■ Supplied records
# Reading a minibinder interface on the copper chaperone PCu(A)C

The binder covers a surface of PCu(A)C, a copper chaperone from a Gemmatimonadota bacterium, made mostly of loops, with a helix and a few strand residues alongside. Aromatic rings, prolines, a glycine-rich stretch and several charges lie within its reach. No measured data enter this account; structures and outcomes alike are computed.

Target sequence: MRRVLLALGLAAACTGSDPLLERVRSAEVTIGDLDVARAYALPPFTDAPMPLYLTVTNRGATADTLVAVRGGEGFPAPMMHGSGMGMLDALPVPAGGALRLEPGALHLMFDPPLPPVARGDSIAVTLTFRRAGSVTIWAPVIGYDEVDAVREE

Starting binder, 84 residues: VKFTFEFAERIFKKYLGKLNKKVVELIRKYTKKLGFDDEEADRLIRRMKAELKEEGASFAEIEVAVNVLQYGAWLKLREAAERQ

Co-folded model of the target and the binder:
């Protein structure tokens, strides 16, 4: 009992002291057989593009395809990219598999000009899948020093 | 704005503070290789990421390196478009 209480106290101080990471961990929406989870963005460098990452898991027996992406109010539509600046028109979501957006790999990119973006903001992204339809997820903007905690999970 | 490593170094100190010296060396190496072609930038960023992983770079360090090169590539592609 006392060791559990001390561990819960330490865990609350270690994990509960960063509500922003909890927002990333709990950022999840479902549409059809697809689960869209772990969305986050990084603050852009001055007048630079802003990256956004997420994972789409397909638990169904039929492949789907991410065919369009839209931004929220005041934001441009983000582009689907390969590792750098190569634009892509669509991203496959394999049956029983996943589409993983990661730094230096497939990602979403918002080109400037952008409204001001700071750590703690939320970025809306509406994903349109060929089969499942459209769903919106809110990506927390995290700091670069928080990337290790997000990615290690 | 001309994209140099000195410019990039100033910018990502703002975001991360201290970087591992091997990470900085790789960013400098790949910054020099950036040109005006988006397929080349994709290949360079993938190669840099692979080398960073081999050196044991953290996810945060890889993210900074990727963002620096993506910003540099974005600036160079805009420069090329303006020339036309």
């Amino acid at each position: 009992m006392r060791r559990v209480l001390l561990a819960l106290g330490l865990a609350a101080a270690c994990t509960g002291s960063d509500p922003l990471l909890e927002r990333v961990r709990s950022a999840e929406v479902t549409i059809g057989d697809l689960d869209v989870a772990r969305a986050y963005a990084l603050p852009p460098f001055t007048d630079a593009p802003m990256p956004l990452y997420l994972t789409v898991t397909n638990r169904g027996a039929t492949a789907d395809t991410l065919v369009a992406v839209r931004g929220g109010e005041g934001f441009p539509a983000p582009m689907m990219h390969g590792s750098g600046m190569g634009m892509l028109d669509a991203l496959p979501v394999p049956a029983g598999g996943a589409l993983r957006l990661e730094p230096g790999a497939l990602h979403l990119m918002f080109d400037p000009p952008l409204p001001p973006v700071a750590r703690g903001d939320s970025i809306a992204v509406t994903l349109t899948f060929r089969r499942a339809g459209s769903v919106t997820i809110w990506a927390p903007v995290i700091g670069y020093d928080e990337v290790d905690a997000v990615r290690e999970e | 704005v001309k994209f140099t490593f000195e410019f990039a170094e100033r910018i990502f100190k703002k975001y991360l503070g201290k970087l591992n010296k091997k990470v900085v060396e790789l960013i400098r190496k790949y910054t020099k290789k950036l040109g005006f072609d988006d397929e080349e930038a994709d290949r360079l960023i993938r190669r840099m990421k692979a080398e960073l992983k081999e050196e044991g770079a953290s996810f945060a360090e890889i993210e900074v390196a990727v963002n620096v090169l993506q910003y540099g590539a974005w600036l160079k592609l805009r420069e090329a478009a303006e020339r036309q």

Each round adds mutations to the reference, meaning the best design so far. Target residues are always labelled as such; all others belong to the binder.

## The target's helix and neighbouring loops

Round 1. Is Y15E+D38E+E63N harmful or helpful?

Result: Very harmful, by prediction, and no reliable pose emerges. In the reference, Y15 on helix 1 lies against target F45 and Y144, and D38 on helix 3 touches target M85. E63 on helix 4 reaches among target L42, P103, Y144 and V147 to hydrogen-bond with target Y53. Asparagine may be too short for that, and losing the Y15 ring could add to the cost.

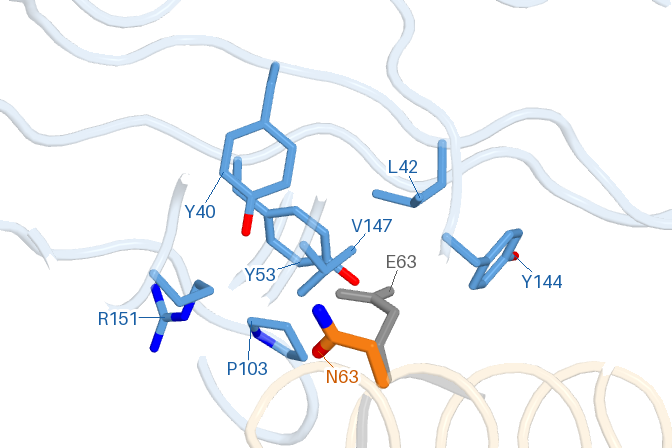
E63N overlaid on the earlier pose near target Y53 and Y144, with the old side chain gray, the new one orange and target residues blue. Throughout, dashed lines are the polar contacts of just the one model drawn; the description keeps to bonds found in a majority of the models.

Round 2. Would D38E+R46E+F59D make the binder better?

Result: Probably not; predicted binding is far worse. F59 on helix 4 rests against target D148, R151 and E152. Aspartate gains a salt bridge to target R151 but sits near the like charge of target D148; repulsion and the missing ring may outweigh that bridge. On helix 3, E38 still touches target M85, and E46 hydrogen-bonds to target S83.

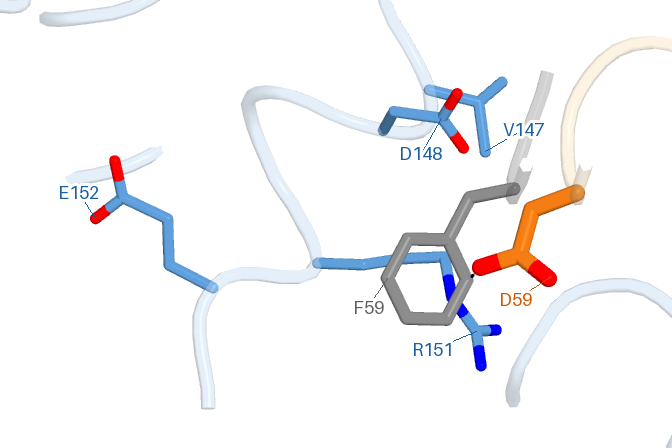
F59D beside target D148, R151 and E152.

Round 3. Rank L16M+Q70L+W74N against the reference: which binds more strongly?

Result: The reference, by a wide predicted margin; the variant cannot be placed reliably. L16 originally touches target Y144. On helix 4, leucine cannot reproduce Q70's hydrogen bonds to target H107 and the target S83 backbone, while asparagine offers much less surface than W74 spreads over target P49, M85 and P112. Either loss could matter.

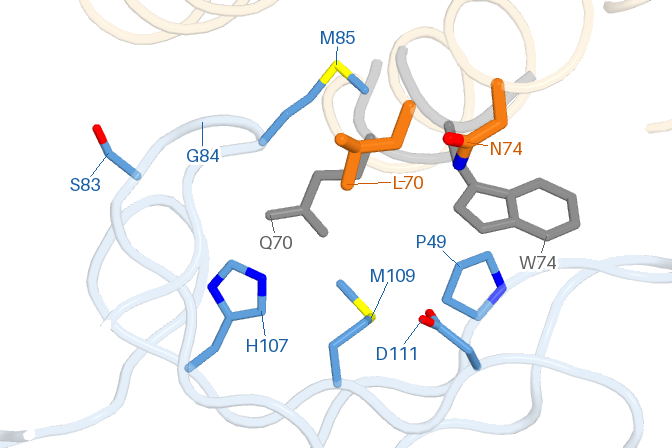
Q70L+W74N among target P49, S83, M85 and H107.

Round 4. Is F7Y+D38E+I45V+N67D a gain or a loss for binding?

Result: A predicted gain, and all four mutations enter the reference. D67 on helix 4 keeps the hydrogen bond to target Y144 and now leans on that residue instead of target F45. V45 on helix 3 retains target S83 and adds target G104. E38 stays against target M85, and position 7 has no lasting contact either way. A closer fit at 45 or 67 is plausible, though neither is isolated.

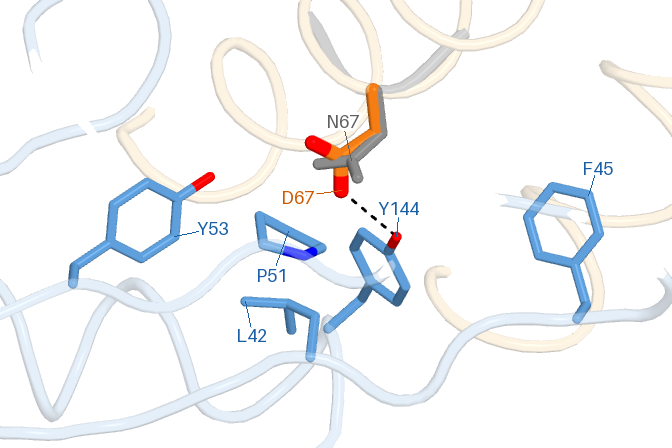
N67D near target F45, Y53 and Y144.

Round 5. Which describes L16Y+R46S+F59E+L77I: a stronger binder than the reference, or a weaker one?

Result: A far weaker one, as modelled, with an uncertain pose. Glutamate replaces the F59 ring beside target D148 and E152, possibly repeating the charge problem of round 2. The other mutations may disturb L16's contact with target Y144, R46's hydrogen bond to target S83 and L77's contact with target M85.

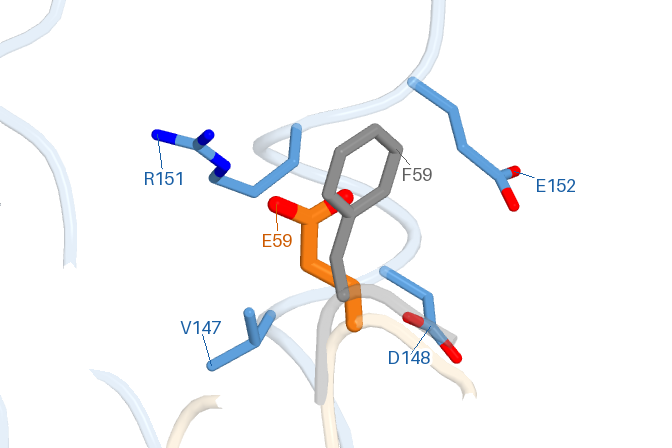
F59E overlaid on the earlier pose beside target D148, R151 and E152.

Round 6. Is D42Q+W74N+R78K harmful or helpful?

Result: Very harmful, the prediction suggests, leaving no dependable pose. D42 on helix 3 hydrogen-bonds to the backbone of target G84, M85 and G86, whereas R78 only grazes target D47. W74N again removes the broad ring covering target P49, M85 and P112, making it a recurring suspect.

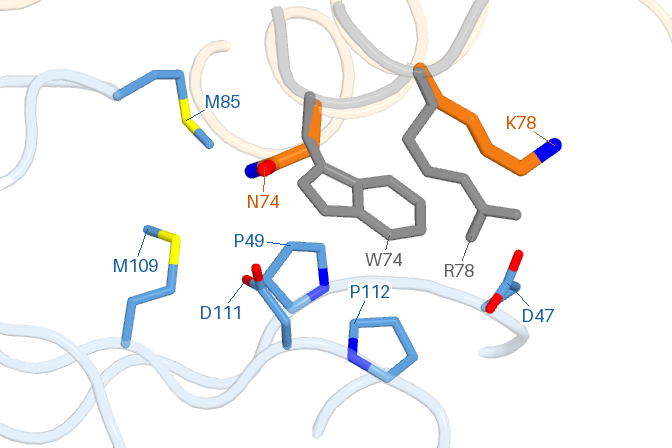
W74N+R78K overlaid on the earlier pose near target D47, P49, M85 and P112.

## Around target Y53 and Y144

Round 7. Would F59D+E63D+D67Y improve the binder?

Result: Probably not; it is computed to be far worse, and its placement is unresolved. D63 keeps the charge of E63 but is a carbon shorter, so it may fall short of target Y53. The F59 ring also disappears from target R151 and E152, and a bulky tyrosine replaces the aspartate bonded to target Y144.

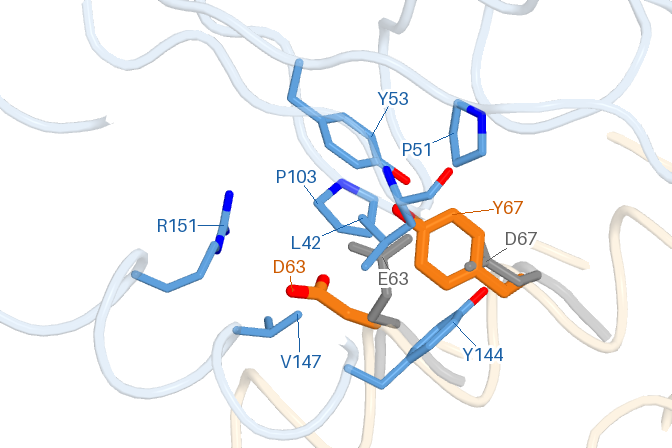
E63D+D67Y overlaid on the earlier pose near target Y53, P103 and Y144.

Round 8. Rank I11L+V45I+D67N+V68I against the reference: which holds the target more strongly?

--

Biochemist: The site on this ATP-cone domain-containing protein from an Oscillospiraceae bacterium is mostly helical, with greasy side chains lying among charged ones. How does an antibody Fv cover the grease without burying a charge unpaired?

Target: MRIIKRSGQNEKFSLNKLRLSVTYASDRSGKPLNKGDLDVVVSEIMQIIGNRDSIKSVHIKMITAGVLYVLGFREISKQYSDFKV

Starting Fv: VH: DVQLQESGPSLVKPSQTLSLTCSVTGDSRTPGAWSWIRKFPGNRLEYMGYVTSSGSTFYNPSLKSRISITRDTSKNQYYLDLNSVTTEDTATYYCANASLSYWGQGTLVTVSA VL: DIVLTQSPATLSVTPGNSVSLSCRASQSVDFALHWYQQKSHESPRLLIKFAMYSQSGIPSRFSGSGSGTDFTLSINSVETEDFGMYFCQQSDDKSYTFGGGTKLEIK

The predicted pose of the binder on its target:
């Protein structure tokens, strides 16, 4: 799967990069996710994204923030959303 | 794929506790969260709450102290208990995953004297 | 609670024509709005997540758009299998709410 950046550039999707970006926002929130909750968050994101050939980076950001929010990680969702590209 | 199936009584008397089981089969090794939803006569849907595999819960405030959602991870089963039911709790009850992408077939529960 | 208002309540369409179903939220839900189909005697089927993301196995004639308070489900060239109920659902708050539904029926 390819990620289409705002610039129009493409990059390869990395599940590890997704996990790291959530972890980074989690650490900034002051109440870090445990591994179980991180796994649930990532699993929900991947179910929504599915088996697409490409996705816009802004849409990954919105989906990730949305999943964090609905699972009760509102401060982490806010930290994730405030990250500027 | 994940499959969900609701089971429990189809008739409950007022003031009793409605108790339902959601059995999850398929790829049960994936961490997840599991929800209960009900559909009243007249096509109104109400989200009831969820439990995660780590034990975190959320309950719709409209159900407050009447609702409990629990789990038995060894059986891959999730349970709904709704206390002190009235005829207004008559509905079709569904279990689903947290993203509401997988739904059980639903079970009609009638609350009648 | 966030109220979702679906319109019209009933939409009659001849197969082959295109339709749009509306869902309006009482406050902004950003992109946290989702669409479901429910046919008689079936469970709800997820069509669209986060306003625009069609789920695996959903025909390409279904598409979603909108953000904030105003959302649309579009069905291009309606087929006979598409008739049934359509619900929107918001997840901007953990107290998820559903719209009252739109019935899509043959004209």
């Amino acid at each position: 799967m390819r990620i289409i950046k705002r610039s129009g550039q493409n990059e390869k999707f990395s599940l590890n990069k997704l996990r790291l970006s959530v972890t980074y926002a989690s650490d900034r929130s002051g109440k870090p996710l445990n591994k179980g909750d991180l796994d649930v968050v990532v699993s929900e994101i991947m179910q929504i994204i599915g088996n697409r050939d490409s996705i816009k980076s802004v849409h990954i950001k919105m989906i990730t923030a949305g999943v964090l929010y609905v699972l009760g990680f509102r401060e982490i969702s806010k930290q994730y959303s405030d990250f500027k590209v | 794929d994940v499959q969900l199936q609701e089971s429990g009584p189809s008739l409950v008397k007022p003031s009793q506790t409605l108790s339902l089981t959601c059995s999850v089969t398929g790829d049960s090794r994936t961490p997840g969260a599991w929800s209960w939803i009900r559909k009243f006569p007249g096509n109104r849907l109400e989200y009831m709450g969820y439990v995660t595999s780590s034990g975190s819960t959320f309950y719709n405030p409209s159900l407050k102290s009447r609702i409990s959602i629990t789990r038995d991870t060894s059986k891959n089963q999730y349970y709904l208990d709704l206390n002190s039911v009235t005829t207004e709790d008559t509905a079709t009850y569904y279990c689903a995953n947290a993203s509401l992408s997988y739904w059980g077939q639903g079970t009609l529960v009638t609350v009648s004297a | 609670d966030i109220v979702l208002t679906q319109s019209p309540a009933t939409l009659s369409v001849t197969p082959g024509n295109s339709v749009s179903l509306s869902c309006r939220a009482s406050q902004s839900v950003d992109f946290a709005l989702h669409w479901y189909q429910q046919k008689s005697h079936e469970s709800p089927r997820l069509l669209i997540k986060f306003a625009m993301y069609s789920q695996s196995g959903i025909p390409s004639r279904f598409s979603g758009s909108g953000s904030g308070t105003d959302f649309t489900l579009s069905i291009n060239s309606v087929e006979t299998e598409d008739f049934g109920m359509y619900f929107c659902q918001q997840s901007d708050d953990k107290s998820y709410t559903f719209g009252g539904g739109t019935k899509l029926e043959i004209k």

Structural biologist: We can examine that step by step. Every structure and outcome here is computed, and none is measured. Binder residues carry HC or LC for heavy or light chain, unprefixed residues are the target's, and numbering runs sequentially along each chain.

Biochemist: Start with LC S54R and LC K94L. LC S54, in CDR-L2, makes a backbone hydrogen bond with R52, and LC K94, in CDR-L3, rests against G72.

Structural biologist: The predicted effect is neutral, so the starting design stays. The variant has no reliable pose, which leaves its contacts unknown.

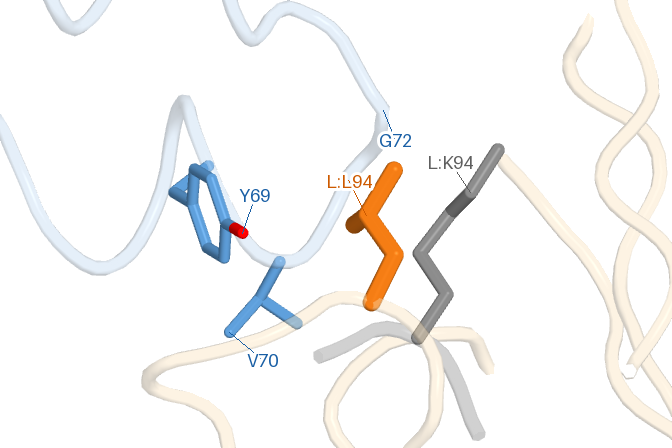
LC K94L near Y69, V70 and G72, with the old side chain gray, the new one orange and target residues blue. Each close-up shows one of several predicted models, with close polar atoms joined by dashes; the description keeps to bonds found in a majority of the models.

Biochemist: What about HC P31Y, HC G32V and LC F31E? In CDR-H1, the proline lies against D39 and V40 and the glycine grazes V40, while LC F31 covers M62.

■ Your goal
Above are records; repeat only the lines from the line with "Round 5. Which" through the line with "Round 7. Would", and leave pictures out.

■ Reply
Round 5. Which describes L16Y+R46S+F59E+L77I: a stronger binder than the reference, or a weaker one?

Result: A far weaker one, as modelled, with an uncertain pose. Glutamate replaces the F59 ring beside target D148 and E152, possibly repeating the charge problem of round 2. The other mutations may disturb L16's contact with target Y144, R46's hydrogen bond to target S83 and L77's contact with target M85.

F59E overlaid on the earlier pose beside target D148, R151 and E152.

Round 6. Is D42Q+W74N+R78K harmful or helpful?

Result: Very harmful, the prediction suggests, leaving no dependable pose. D42 on helix 3 hydrogen-bonds to the backbone of target G84, M85 and G86, whereas R78 only grazes target D47. W74N again removes the broad ring covering target P49, M85 and P112, making it a recurring suspect.

W74N+R78K overlaid on the earlier pose near target D47, P49, M85 and P112.

## Around target Y53 and Y144

Round 7. Would F59D+E63D+D67Y improve the binder?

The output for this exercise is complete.